The controller amplification P_{clc} is therefore described as the ratio between input signal and output signal:

P_{clc} = \frac{act_{clc}}{\Delta v}

The controller amplification P_{clc} therefore expresses how many percent of accelerator or brake pedal position are generated by 1 m/s velocity error. P_{clc} is currently a constant with a value of 0.5 s/m, which was empirically determined in the Ph.D. thesis of Marcus Mai, Dresden University of Technology. A dead zone of \pm 0.3 \frac{m}{s} for \Delta v is also implemented within the controller, which has to be exceeded for the controller even doing anything.

As Fig. 52 illustrates, the calculation of \Delta v is done by subtracting the actual velocity v_{act} of the vehicle from the desired velocity v_{set} by the driver behaviour model, which is the desired acceleration a_{set} integrated over time:

\Delta v = v_{set} - v_{act}

As openPASS is a time discrete simulation platform, integration of values over time must also be done in incremental steps. In relation to v_{set}, this means which value the velocity in the current time step i should have, if a_{set} from the last time step i - 1 would have been applied properly to the actual velocity v_{act} in this last time step, considering the step size dt:

v_{set,i} = a_{set,i-1} \cdot dt + v_{act,i-1}

The calculations above are done in the function ClosedLoopController of the sub-module ALongitudinalDataProvider. It is applied to the open-loop controller in the function ControllerPedalPosition of AlgorithmLongitudinalDriver.
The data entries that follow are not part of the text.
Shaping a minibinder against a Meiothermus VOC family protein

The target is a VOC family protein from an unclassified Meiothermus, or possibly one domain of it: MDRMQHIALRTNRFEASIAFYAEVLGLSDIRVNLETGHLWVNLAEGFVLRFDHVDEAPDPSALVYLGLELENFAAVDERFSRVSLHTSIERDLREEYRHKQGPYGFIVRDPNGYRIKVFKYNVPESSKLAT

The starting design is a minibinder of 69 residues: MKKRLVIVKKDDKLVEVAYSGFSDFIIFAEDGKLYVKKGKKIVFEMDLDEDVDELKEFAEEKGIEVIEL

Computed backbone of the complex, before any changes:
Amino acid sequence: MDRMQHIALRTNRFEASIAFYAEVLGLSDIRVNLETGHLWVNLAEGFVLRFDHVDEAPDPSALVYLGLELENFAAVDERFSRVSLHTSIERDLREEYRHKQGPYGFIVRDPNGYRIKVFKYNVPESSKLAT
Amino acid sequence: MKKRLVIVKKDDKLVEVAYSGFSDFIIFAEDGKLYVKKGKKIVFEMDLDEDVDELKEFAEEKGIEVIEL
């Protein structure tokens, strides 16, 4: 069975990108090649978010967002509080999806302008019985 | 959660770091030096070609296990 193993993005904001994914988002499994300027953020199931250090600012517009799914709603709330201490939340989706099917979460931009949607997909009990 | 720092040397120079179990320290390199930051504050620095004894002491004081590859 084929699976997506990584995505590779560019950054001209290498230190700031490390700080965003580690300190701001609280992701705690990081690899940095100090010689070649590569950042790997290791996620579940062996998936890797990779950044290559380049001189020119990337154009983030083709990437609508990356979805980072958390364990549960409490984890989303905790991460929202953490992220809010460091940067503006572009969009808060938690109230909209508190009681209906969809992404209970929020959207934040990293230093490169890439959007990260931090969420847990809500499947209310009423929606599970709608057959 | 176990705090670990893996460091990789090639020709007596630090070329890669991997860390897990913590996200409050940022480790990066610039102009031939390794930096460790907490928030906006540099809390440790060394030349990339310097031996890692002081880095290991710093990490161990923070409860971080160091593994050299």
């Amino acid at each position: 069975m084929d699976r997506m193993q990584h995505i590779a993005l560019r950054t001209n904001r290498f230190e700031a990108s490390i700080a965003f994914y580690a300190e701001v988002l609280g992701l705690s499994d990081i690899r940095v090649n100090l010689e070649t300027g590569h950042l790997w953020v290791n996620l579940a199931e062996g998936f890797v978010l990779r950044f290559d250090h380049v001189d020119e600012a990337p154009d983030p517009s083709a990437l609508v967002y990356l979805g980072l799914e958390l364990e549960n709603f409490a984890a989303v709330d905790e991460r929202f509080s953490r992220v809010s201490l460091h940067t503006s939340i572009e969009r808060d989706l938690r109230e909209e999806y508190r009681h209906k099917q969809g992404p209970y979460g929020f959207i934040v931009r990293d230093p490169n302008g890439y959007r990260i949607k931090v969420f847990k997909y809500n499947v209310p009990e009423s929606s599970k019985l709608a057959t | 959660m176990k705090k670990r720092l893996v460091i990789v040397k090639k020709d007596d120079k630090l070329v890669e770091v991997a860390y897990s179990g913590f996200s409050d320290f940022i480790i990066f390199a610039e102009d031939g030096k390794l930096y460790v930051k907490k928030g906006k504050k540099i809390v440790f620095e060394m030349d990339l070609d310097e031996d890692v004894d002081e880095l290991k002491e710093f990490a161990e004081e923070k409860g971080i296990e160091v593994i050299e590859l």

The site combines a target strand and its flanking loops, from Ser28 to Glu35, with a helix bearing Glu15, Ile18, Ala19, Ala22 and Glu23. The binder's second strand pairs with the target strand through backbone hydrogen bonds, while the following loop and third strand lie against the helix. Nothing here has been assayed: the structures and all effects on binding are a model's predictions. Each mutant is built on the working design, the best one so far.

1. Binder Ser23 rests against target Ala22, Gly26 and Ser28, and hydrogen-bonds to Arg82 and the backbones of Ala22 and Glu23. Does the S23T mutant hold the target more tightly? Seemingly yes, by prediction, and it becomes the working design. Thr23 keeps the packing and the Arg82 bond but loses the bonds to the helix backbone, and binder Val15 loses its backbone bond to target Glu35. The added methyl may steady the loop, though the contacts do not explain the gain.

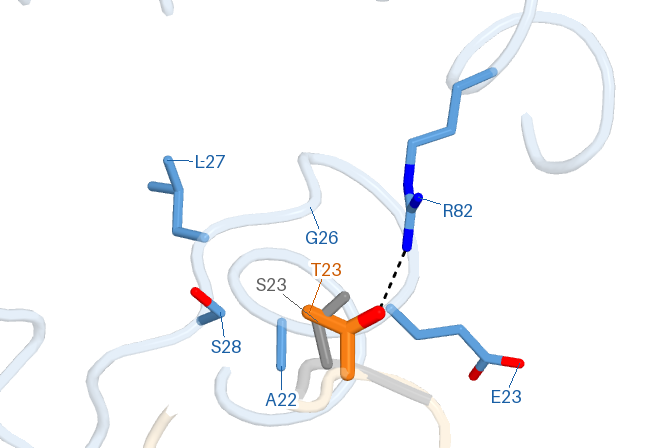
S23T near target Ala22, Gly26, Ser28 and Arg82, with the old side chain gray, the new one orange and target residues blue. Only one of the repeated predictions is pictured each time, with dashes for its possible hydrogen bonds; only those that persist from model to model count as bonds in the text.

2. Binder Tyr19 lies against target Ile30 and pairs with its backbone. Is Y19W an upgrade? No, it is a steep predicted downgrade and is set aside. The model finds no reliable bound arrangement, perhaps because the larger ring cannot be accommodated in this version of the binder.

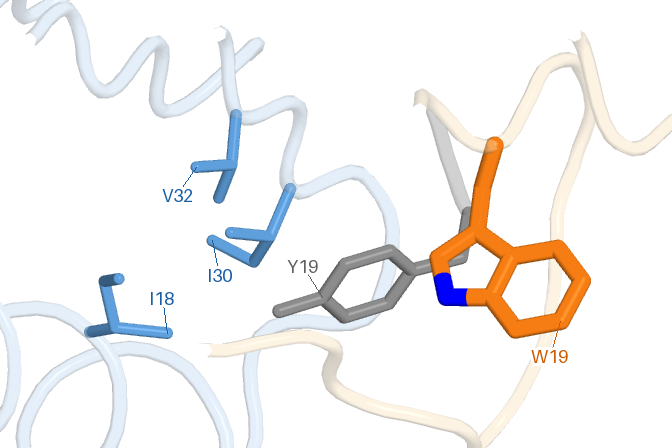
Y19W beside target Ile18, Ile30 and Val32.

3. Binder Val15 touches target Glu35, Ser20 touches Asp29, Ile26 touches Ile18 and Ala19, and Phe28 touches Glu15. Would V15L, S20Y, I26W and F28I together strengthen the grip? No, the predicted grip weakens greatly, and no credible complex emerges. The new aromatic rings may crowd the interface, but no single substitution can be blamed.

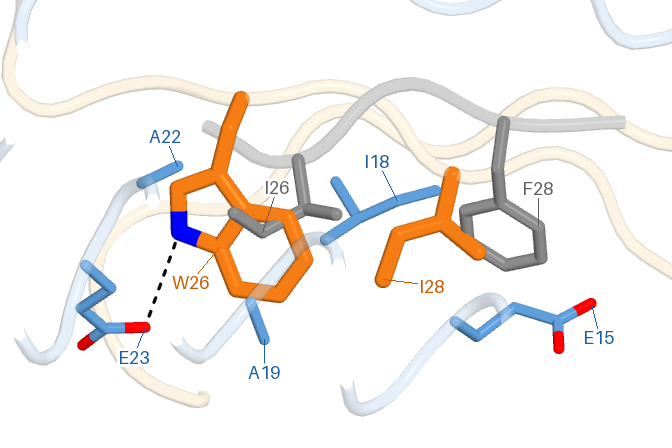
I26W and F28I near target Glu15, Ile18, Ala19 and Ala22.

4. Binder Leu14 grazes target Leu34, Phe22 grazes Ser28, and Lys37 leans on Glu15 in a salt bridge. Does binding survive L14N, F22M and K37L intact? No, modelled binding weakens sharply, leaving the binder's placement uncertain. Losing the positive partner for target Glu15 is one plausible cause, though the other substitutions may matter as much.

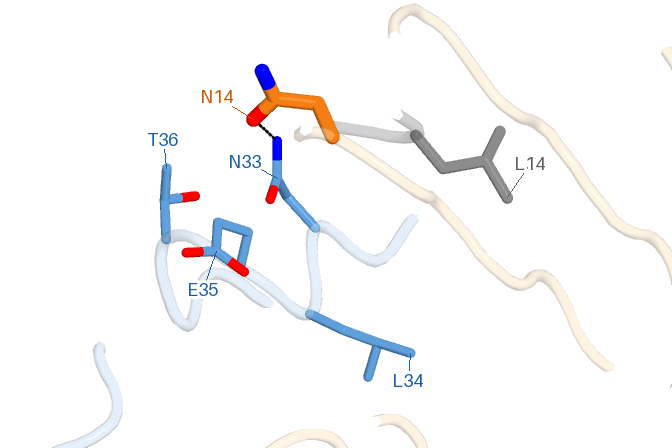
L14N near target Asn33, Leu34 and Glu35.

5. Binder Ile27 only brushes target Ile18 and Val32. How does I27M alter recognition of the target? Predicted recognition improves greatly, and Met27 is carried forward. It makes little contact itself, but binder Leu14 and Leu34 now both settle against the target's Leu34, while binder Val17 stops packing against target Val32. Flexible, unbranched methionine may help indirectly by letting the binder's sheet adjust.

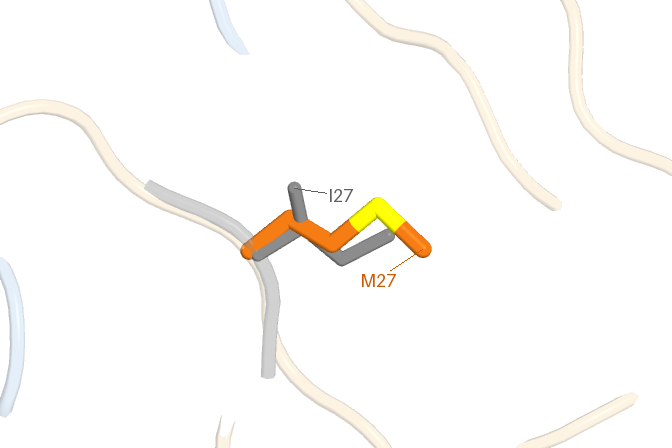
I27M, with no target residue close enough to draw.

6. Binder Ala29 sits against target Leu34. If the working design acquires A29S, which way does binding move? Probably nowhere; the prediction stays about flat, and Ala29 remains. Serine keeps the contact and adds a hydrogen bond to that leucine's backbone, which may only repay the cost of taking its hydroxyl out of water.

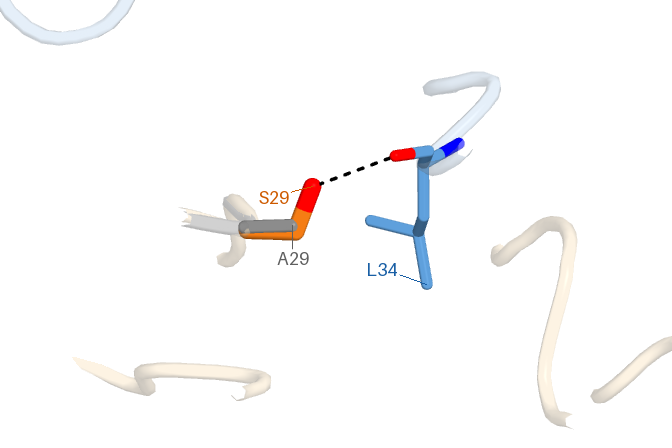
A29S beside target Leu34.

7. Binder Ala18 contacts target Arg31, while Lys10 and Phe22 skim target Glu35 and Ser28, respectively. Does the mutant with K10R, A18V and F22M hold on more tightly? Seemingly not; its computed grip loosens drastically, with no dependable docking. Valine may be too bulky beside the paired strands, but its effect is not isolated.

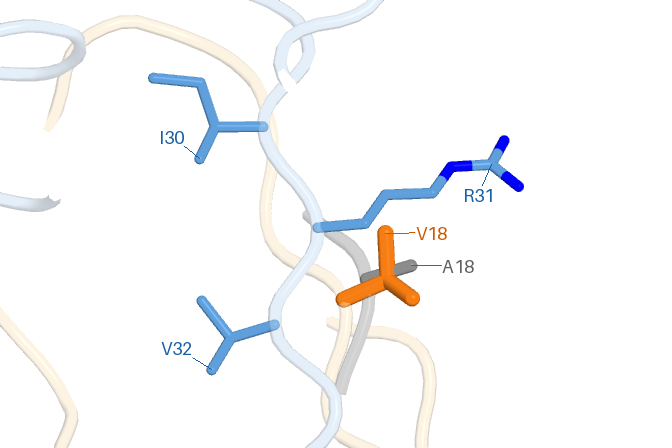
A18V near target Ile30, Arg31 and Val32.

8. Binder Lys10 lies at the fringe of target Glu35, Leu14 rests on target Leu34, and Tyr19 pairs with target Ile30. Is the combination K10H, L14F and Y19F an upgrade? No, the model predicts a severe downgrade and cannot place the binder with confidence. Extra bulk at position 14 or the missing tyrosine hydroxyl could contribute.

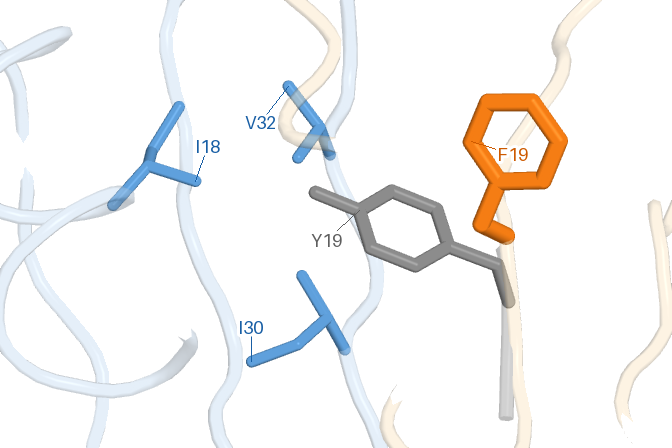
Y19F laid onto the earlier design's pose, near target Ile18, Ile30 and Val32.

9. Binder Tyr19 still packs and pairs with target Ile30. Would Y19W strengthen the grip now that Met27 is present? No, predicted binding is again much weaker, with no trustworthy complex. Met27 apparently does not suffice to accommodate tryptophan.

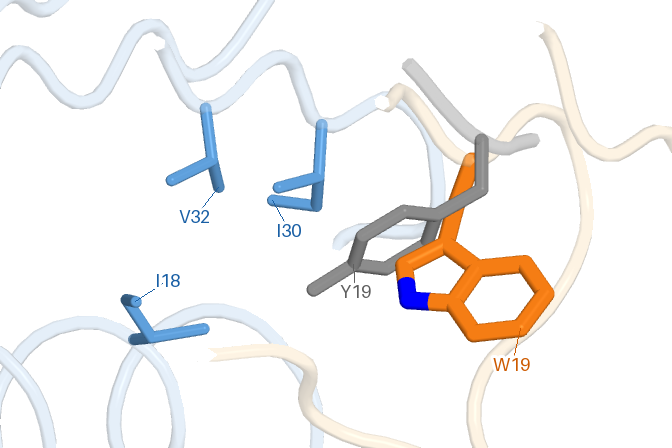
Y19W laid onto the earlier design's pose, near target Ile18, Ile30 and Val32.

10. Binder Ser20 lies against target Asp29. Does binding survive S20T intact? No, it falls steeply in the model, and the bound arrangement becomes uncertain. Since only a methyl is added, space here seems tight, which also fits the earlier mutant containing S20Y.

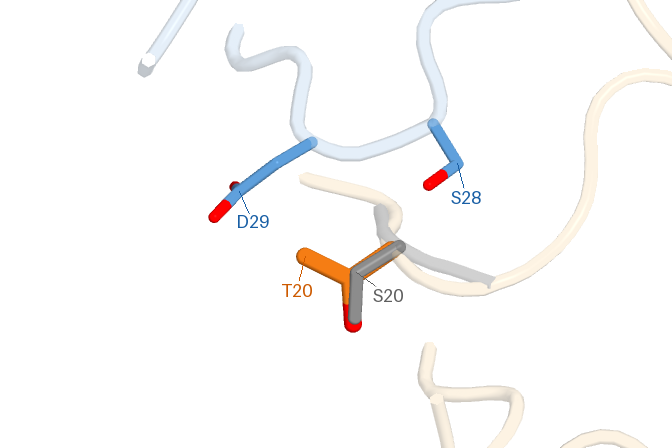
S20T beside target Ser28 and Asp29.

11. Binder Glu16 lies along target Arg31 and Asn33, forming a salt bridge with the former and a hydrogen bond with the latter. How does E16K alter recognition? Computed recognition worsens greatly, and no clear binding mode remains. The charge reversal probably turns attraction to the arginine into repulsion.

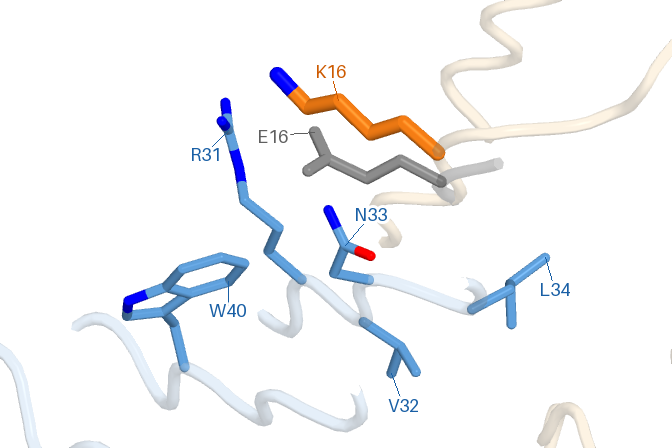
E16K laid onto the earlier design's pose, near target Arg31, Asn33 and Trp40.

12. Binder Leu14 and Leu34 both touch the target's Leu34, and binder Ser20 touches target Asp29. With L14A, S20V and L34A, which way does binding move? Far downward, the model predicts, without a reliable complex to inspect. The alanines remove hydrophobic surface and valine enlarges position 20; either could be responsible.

Application of the pedal change time

The application of the pedal change time is done by the function RegardPedalChange, which calls further sub-functions. It checks, if a sign change in the controller output act occurs and counter checks it towards already ongoing pedal changes. If a pedal change have to be applied, a pedal change time is sampled from a lognormal distribution, which is defined by a minimum value, a mean value and a standard distribution. These parameters are received from the module ParametersAgent. The sampling of a new value from this distribution is done for each pedal change to consider intra-individual differences of the driver. Over the next time steps, the time since the beginning of the pedal change is summed up, until the pedal change time is met. In this time frame, no actuation of any pedal is possible and the output values p_{a} and p_{b} are set to zero. After the completion of the pedal change, the actuations from the controllers are further processed and split up into the output signals.